Items from a data source:
====
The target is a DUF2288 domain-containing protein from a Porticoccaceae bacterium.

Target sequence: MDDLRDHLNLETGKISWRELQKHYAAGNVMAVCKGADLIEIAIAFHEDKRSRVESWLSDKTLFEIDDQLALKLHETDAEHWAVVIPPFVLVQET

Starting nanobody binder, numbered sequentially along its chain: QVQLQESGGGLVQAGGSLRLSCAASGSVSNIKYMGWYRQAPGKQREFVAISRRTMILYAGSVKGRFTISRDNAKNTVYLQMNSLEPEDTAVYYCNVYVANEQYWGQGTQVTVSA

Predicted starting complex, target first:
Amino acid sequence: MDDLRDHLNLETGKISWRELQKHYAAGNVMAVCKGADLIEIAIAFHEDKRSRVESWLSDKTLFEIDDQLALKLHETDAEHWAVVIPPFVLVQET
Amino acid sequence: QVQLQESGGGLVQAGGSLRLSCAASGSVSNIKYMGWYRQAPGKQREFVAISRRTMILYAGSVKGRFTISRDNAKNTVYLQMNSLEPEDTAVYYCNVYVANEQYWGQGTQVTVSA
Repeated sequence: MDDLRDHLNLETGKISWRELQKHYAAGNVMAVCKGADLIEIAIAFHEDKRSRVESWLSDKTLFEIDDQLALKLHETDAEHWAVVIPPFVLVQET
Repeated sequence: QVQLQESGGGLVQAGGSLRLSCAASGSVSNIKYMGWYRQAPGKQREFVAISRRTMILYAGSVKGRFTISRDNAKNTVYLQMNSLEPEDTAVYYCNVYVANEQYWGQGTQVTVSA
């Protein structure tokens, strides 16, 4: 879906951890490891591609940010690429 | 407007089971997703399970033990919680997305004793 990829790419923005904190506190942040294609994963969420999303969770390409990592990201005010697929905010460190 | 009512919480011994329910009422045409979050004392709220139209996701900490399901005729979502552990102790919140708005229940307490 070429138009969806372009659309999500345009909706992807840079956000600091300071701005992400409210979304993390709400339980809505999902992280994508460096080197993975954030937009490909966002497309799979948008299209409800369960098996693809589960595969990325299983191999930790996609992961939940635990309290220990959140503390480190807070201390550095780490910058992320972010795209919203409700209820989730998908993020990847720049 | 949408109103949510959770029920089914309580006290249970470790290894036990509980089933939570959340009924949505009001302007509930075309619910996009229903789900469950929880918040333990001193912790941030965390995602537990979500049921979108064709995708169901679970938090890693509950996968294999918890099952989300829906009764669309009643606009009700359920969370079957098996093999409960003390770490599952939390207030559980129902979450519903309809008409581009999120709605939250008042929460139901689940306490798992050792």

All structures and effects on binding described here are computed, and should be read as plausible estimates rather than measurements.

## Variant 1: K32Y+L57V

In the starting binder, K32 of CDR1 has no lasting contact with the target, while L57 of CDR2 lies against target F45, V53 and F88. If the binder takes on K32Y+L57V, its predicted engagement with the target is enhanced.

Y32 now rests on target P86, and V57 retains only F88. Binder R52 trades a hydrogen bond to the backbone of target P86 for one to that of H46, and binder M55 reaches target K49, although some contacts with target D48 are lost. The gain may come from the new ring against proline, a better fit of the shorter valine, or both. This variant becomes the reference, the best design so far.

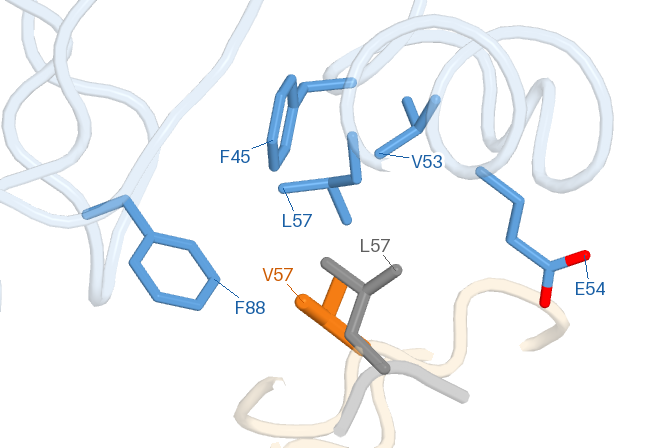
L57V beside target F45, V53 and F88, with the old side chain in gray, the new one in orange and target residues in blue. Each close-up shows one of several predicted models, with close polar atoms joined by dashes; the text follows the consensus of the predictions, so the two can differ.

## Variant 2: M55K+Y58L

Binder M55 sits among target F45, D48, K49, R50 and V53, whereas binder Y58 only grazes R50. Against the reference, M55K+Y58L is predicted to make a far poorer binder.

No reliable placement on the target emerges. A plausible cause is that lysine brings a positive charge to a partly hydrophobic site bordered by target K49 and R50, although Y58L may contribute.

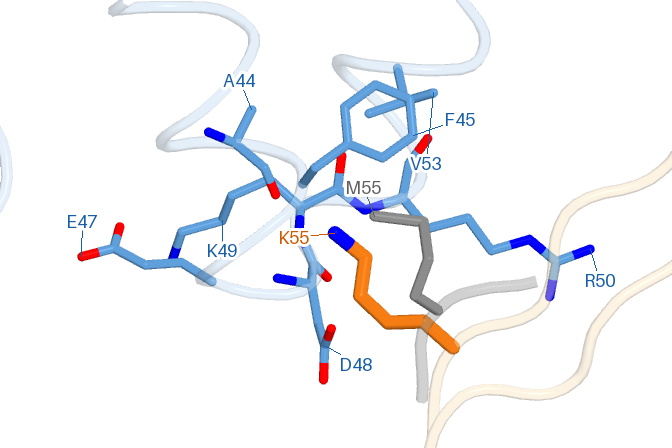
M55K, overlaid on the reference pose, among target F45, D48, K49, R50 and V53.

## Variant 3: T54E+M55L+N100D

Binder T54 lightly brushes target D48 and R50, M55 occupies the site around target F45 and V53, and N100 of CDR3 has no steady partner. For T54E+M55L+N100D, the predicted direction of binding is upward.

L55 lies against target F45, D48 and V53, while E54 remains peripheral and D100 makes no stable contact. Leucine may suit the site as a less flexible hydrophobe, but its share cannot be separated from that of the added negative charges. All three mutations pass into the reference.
====
Your assignment
Above are records; count the lines among them that include the word "with", and give only the number.

Task response
3